LAUSR

Abstract The electronic properties of g-C3N4 with different building block and sheet staggered arrangement are studied by using first-principles calculations. The calculated lattice constants and band gaps of bulk g-C3N4 with different space group P-6m2, R3m, Cmcm and P63/mmc consistent well with the previous results. The hybrid functional HSE06 is performed to evaluate the electronic properties of graphitic carbon nitride, and it is suggested that the HSE06 hybrid functional could predict more reasonable band gap than the traditional functional.
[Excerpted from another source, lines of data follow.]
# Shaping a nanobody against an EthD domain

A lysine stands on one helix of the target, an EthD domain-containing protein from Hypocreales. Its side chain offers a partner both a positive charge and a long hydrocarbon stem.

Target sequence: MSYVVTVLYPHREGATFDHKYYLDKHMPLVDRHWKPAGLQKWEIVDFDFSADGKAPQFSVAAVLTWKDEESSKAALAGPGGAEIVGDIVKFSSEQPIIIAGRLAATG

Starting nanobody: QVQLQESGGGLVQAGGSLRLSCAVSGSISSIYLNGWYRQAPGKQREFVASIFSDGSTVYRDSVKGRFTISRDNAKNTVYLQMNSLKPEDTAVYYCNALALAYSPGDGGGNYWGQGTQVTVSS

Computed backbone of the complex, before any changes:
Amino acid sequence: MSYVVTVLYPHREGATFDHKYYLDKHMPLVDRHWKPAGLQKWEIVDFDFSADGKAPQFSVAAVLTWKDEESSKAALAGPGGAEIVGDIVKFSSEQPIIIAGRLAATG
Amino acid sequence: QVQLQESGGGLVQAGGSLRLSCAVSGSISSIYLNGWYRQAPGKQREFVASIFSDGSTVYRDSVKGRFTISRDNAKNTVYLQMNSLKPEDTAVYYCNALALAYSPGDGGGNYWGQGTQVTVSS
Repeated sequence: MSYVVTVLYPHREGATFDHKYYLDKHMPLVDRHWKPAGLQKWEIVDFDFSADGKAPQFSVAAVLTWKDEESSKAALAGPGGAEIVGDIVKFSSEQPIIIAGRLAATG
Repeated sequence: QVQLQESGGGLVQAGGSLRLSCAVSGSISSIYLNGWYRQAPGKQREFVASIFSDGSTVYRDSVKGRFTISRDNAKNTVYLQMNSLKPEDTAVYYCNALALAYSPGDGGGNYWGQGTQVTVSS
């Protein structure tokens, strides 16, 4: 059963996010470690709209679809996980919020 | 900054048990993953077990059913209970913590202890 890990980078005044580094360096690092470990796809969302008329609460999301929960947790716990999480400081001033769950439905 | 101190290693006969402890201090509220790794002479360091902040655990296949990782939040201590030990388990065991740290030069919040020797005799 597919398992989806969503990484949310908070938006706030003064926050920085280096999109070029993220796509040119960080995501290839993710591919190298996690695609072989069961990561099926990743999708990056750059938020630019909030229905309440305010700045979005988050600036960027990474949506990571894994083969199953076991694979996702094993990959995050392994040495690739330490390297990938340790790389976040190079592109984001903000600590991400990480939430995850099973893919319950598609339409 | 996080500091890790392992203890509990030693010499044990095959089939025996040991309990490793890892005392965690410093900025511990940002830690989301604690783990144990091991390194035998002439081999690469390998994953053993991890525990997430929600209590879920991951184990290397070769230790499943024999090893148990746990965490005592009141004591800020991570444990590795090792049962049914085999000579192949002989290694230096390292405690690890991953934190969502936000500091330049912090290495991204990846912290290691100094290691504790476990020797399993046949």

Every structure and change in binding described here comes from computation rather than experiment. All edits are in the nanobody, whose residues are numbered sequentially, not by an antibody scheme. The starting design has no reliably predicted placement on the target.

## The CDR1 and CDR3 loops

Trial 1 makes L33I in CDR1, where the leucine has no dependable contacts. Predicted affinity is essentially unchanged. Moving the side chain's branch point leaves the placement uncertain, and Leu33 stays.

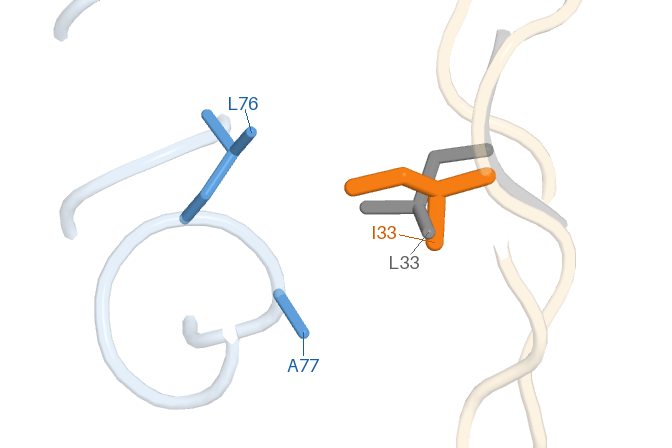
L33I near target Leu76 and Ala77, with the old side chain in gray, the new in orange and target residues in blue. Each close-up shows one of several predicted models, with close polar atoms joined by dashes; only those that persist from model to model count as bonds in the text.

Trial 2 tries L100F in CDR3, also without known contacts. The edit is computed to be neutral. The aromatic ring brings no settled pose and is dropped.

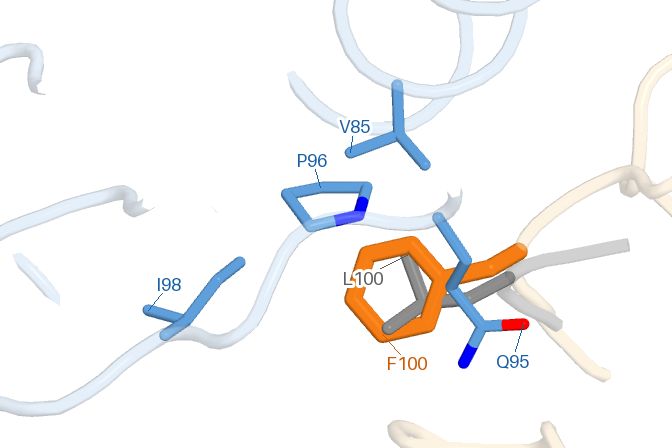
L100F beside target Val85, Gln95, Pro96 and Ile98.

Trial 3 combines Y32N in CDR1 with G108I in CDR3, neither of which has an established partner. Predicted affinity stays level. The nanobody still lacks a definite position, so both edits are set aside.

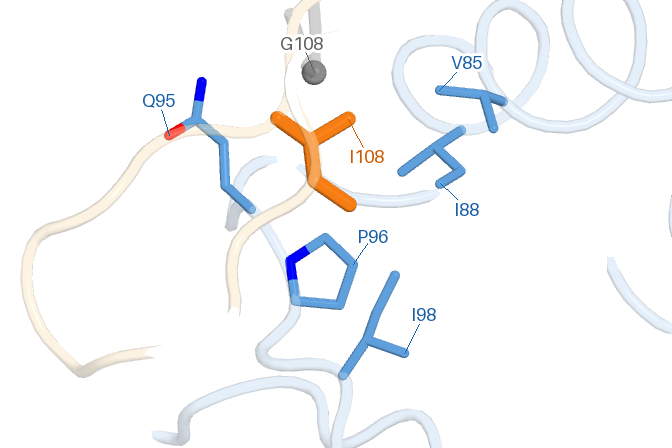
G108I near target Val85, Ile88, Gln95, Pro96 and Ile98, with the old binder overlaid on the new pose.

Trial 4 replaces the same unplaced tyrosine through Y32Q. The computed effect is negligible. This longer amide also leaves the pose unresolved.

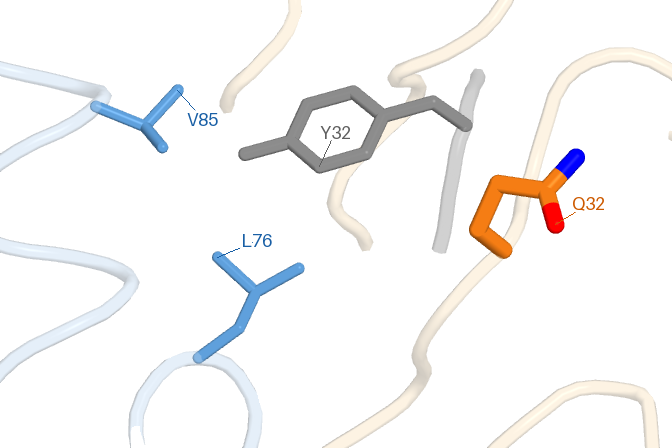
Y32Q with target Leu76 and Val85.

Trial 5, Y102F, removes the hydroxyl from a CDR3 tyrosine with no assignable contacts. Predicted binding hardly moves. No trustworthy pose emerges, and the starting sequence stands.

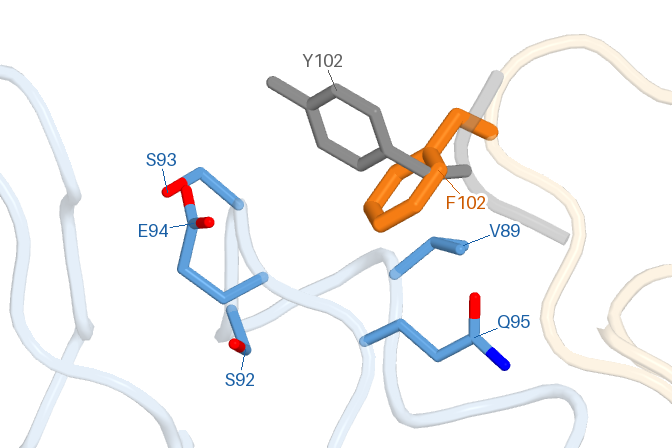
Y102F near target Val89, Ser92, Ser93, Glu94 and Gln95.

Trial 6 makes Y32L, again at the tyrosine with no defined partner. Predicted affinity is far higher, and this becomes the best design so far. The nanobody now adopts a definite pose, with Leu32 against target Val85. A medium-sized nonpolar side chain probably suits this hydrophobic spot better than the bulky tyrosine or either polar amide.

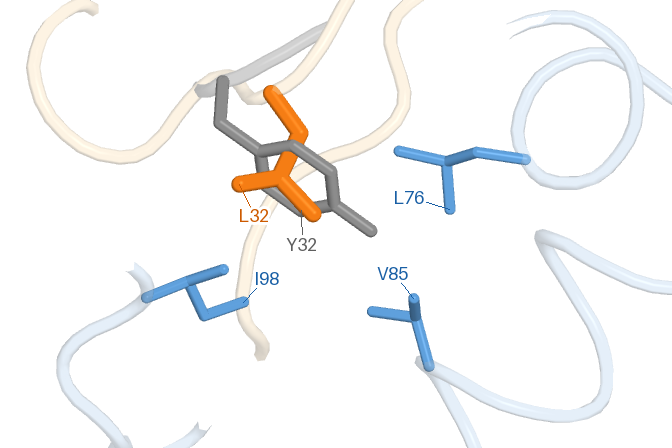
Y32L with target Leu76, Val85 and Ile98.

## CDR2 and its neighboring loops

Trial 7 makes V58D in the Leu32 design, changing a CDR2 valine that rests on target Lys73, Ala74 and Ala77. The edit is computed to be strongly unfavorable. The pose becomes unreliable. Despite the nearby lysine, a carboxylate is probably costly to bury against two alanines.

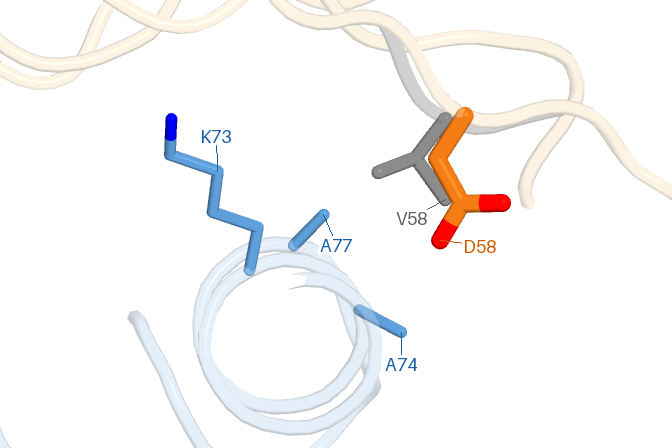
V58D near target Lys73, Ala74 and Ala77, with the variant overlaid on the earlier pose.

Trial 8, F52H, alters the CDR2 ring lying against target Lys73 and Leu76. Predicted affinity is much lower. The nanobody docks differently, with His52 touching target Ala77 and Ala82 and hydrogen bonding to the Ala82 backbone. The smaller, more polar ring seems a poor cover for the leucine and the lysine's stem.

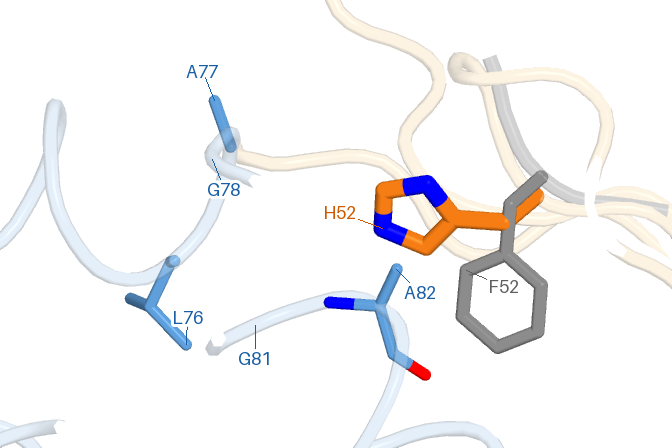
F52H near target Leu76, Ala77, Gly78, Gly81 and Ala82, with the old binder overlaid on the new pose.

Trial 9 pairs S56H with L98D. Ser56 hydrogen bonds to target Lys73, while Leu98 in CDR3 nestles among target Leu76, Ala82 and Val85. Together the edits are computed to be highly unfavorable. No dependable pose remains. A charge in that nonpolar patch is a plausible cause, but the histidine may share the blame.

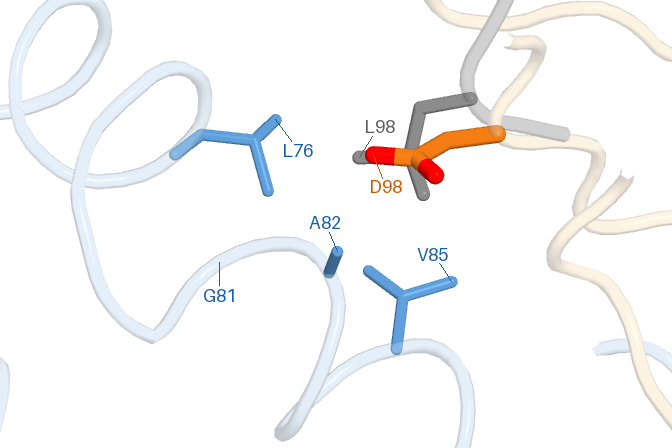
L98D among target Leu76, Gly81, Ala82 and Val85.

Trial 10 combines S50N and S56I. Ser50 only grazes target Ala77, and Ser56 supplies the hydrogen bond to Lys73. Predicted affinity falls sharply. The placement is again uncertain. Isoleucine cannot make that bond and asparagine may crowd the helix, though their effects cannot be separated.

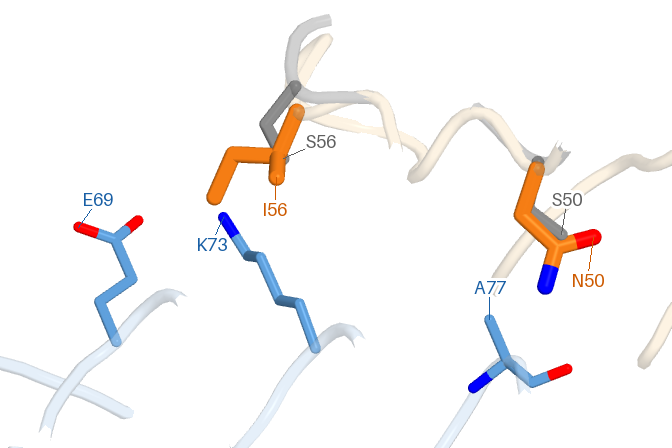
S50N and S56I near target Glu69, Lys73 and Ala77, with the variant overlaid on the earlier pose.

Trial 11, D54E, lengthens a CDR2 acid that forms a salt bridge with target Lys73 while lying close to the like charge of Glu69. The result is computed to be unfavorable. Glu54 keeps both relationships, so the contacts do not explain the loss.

The band gaps of bulk g-C3N4 with P-6m2, R3m, Cmcm and P63/mmc structure are about 2.8 eV, 2.6 eV, 2.6 eV and 2.4 eV, respectively. The electronic properties of monolayer triazine- and heptazine-based structure for g-C3N4 are also studied, and the corresponding band gaps are 3.0 eV and 2.7 eV, respectively. Compared to the monolayer g-C3N4, the decreasing band gaps of bulk structures should be attributed to the band overlapping among the neighboring graphitic CN sheets. The thermodynamic properties of bulk g-C3N4 are also investigated, and the results show that the heptazine-based structures have larger thermal expansion coefficient and relatively smaller thermal conductivity compared to the triazine-based structures. These calculated results are suggested that not only building block but also sheet staggered arrangement has important effect on the electronic properties of g-C3N4. Furthermore, the charge density of monolayer g-C3N4 shows that C and N atoms of g-C3N4 sheets with different building block are all sp2 hybridization, which is similar to that of graphite. Our results unveil that the building block and sheet staggered arrangement are effective factors to tune the electronic structure and enhance the sunlight absorption efficiency of g-C3N4.